The story seems to be linked to the publication of a survey for the book Planet Word (presumably a tie-in to Stephen Fry's BBC series of the same name) and to be fair, the expert they quote, the author of the book JP Davidson, doesn't bemoan the alleged decline, but has this to say:
This could be viewed as regrettable, as there are some great descriptive words that are being lost and these words would make our everyday language much more colourful and fun if we were to use them.
'But it's only natural that with people trying to fit as much information in 140 characters that words are getting shortened and are even becoming redundant as a result.
'The folly is to try and stem the tide of the new whether they emerge from rap, technology, teenspeak, or the multitude of jargons that we invent to make shortcuts and communication more efficient between groups.

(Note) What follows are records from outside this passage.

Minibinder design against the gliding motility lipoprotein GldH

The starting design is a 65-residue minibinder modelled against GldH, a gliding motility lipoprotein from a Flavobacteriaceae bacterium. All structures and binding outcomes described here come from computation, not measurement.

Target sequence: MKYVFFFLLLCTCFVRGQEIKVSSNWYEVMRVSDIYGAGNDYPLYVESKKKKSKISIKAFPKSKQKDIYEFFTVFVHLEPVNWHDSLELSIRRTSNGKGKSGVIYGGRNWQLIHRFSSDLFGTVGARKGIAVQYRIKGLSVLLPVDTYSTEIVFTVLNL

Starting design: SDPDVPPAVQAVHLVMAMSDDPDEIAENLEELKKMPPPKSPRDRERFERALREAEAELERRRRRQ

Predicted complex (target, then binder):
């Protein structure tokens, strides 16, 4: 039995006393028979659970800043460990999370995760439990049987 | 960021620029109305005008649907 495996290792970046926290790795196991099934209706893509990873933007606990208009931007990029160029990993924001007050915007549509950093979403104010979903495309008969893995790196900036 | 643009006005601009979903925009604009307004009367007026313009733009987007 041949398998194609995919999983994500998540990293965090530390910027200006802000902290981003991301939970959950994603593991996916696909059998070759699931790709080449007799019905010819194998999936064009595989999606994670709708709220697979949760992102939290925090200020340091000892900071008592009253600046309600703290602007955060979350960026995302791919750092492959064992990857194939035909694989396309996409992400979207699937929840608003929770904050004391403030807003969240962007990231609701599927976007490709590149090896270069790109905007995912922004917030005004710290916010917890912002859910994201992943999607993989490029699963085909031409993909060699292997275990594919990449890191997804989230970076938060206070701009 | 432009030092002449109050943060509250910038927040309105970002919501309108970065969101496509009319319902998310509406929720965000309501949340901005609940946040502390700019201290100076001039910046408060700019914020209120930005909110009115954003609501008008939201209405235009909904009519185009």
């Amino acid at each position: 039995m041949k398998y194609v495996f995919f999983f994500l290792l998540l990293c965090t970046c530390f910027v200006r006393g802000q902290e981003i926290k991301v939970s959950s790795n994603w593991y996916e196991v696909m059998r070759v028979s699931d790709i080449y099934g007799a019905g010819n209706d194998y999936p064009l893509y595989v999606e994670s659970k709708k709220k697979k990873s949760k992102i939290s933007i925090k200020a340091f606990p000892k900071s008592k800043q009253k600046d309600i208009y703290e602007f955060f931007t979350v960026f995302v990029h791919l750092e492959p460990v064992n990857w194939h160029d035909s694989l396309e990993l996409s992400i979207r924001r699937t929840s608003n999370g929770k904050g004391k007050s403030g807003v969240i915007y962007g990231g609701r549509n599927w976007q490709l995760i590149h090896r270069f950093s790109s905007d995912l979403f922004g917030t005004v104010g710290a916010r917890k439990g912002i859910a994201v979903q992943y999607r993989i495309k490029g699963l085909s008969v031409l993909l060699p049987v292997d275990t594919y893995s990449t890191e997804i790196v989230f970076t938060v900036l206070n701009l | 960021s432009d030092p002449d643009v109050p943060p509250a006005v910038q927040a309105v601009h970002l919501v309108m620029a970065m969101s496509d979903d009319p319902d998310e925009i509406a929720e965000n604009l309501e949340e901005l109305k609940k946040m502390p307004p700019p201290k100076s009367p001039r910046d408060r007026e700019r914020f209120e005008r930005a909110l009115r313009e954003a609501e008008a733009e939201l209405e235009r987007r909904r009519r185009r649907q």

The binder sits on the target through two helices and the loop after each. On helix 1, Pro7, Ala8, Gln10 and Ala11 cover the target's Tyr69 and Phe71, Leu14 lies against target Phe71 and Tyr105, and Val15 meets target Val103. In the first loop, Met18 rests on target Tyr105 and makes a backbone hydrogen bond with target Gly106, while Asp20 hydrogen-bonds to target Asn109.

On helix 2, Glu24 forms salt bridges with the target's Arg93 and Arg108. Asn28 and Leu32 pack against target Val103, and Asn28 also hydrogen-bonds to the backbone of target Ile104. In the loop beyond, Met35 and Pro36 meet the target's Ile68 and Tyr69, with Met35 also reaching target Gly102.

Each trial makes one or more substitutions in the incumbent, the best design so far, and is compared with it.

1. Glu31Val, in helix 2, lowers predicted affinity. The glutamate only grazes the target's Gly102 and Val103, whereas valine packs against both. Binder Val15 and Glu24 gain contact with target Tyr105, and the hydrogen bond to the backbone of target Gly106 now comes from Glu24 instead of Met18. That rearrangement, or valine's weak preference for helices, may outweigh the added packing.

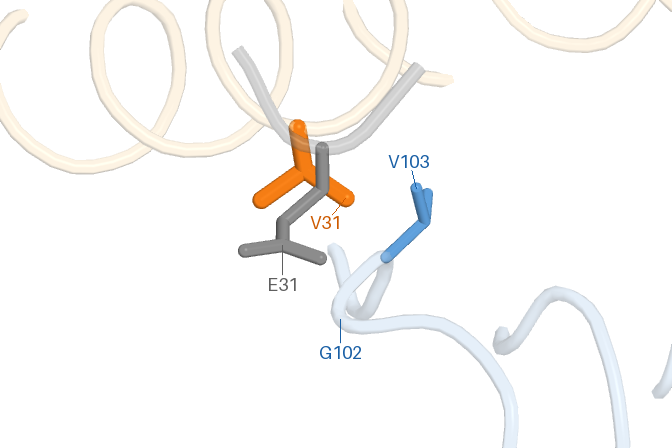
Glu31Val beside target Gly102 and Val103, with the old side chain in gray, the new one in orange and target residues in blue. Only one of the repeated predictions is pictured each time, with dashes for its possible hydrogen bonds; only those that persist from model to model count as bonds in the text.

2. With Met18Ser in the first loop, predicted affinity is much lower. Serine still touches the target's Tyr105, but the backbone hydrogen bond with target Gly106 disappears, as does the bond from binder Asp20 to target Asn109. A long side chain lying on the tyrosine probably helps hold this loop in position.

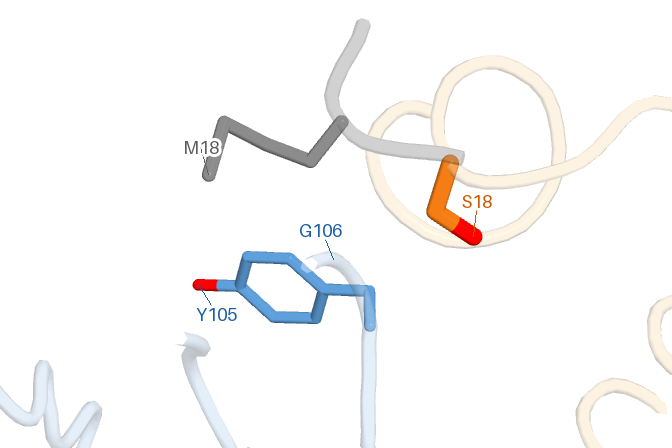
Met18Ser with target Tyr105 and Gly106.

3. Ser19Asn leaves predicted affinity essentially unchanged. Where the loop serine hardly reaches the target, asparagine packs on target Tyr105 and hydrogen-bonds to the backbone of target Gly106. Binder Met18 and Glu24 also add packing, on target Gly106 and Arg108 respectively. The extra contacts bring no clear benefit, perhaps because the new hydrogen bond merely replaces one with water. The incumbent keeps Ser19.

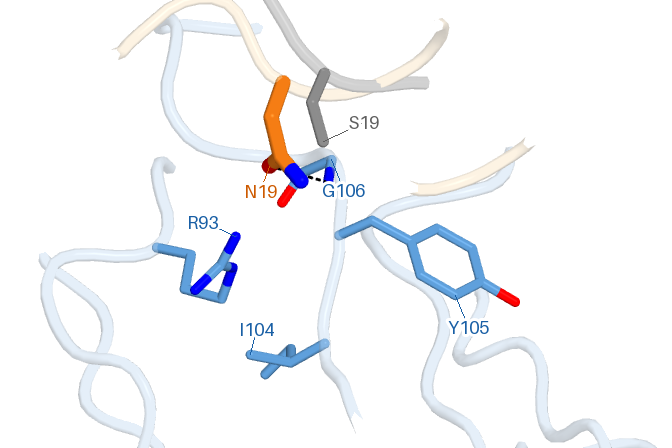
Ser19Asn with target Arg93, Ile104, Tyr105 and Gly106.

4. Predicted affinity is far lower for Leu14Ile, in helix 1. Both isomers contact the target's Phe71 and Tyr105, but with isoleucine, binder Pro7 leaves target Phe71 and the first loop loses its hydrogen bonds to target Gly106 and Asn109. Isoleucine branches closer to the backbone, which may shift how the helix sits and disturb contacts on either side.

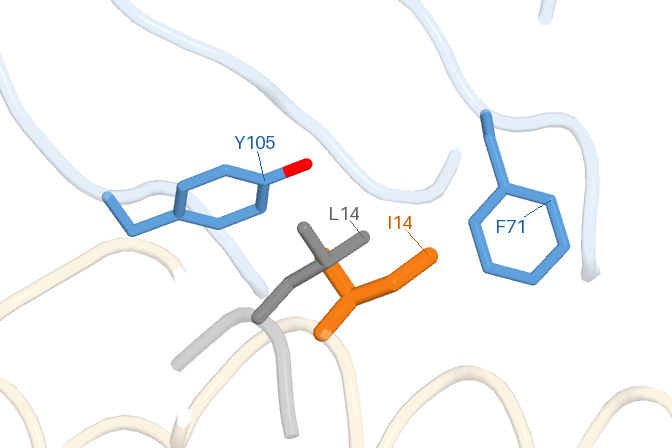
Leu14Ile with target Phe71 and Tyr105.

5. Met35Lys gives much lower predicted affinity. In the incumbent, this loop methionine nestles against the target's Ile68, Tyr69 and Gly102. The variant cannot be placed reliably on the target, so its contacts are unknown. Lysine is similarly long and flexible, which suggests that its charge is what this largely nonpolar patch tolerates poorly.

This sounds like good sense and isn't in any way as prescriptive as the rest of the Mail's tone (managing of course to tie in some aspect of British identity being eroded as it always does), but the comments from Mail readers start to pour scorn on such descriptive views, arguing (among other things) that the once proud language of Shakespeare is now degenerating into a series of txt-grunts (a kind of Crumbling Castle model for the text generation) and that young people are doing it because they "are even allowed to use text speech in exams now", conveniently (or stupidly) misunderstanding the difference between studying and using. D'oh!